Nevertheless, Taylor has important insights that are relevant today. In his model, success depends on close and intimate cooperation between a manager and his laborers. As he pointed out:
- The manager’s job is to observe, analyze and codify the optimum steps needed for task completion.
- Managers must teach, help and guide workers in effective methods.
- And managers must plan the work in advance, ensuring that each worker is best matched to a particular job according to his or her capabilities.
This ultimate “cooperation between management and workers” results in attaining the basic goal of management: “maximum prosperity for the employer and the employee.”

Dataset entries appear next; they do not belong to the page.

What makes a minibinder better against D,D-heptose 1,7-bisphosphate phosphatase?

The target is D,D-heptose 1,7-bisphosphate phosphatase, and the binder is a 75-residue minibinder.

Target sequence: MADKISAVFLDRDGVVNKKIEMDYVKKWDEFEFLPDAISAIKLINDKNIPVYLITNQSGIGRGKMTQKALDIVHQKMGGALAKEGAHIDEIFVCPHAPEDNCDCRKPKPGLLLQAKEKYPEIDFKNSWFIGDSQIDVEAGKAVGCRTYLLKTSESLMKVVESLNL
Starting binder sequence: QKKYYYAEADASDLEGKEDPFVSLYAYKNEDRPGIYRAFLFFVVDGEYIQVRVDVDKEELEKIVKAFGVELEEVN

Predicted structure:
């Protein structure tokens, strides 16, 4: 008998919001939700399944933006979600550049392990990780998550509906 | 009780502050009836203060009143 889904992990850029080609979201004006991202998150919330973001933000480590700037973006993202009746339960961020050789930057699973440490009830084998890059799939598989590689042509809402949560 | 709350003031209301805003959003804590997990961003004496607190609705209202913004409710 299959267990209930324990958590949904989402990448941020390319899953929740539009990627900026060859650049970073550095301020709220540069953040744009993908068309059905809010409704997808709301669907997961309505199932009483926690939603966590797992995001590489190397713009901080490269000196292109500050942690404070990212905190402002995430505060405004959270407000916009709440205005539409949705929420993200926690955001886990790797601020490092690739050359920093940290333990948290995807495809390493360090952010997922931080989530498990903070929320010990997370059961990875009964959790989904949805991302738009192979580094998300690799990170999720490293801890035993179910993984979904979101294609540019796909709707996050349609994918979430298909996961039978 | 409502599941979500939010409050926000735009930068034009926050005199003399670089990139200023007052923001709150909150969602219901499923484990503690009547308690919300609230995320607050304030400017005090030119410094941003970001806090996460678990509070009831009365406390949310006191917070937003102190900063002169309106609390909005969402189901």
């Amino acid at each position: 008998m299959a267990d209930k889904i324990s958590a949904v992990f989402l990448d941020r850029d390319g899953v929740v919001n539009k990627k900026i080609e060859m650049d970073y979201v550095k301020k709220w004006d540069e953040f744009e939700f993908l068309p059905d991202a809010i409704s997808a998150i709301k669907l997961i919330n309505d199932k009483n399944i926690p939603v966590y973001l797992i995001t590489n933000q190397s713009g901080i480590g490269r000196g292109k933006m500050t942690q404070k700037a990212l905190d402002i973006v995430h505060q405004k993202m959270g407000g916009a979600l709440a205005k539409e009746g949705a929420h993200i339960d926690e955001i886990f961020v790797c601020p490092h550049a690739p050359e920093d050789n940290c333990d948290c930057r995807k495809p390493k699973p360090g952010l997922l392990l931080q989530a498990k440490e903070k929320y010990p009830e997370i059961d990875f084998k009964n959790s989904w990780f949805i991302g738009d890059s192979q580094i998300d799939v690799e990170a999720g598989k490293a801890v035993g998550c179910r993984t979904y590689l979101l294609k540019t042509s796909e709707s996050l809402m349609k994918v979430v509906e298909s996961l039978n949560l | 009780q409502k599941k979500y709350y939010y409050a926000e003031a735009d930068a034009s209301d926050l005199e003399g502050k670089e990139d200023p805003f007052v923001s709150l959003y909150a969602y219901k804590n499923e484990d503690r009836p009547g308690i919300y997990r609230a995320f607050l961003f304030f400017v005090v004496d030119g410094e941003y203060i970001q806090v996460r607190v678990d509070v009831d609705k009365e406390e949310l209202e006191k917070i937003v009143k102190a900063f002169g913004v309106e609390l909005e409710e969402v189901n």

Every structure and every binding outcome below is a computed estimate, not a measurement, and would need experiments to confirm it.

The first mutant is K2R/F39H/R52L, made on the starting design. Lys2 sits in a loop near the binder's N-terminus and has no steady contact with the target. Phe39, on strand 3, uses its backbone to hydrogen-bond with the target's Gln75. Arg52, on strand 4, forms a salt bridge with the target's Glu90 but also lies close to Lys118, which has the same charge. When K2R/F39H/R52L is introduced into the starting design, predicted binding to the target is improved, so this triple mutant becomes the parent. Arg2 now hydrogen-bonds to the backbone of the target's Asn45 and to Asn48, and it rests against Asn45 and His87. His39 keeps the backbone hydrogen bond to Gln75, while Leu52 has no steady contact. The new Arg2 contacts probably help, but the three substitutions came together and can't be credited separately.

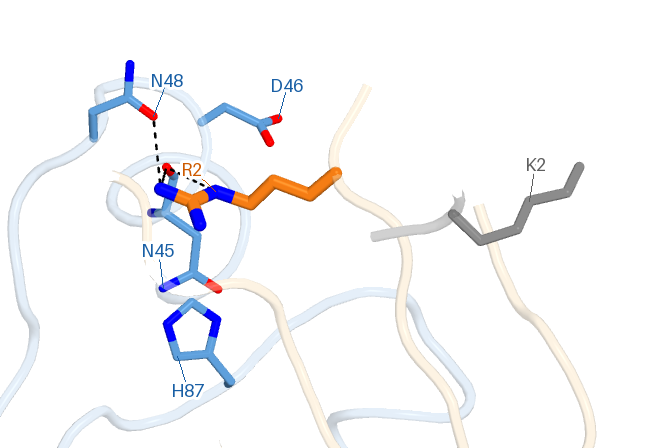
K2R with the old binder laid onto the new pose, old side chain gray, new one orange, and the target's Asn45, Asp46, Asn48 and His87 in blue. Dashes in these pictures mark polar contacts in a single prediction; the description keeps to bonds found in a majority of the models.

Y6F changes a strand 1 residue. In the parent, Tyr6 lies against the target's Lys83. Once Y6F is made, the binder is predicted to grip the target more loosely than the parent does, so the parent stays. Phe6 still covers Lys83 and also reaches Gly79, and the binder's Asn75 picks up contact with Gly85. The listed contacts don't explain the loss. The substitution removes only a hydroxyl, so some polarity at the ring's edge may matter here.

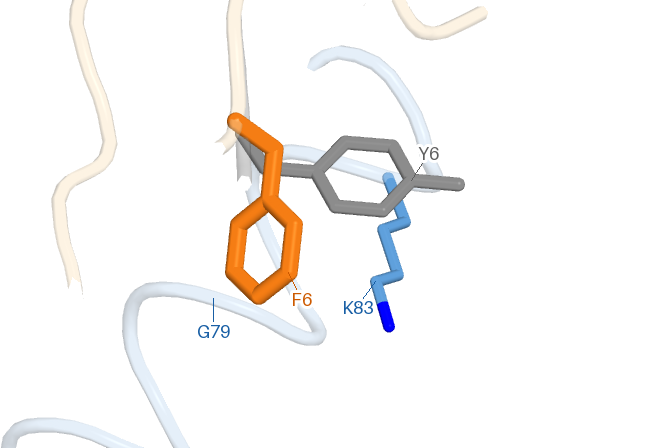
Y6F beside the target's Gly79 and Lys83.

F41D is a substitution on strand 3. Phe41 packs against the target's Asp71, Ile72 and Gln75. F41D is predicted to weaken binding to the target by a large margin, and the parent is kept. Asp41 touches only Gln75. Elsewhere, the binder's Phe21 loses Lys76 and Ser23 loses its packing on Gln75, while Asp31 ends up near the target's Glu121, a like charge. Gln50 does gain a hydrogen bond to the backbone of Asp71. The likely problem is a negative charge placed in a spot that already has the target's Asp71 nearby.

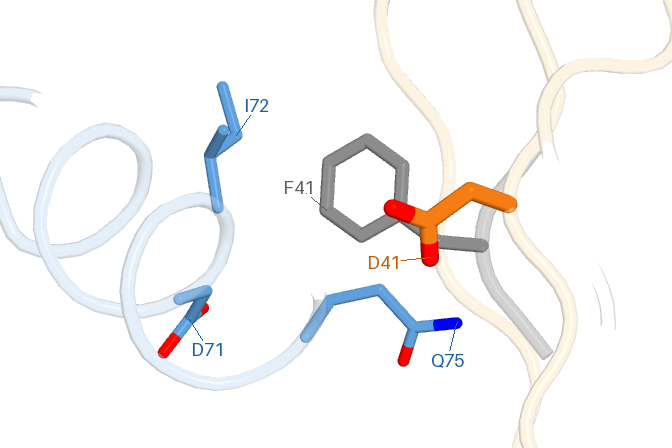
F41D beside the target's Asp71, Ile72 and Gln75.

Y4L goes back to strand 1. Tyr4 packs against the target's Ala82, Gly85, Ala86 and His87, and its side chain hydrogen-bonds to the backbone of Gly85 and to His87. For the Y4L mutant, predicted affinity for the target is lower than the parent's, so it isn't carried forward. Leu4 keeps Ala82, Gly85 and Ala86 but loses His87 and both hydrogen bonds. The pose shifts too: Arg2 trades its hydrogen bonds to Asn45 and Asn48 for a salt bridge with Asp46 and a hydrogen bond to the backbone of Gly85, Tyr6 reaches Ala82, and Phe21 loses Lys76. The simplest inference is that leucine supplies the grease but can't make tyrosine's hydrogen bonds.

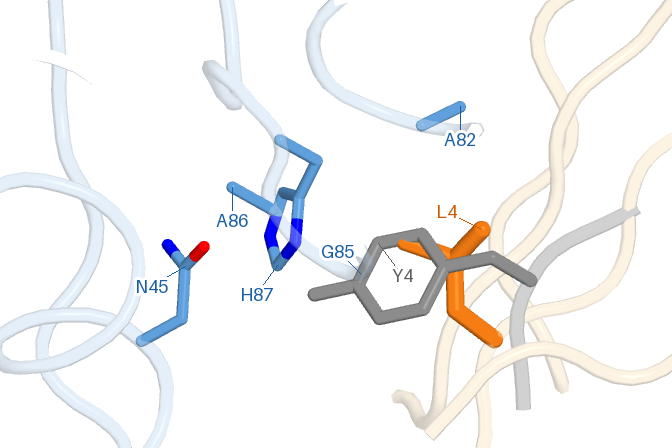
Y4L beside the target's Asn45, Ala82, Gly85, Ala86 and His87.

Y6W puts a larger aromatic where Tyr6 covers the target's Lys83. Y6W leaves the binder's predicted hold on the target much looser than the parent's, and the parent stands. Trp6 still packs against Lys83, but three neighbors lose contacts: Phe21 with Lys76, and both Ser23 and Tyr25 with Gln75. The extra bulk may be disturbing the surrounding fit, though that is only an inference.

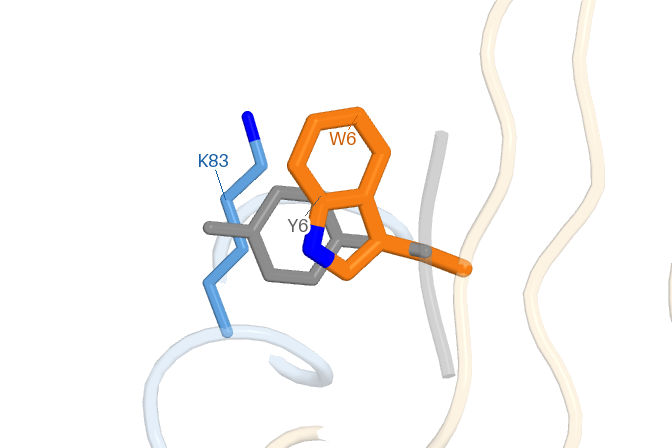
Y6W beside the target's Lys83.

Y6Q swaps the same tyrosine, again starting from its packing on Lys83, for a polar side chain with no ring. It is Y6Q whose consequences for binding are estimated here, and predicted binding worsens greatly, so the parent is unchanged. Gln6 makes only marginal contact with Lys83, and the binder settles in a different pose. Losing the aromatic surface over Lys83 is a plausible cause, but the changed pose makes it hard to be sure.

Taylor also speaks to today’s management issues in that he includes studies on what motivates workers. He tested the incentive practices of his day by simply offering wage raises as a means to increase efficiency. During these experiments he discovered that increasing wages does not produce a permanent increase in output if the underlying processes are not also analyzed and improved. Nearly 100 years later, studies have confirmed that compensation increases, when not married with other incentives, fail to motivate employees beyond a limited timespan.
The bottom line: By recognizing the manager and laborer as partners in the business enterprise, Taylor established the foundation for participatory management — an approach that would not be fully developed for nearly 50 more years. His relevance for us may be less in his time and motion studies than in his revolutionary break from the adversarial, dictatorial management of his times, in favor of individualized performance coaching. (In one rather touching example, he noted that alcoholism would be reduced in the workforce because men couldn’t work at optimum performance if drunk!)
Although it is not his main message, Taylor’s sub-theme that every worker needs to be measured and matched to the best work for him or her is clearly still relevant — and important for leaders to apply in today’s organizations.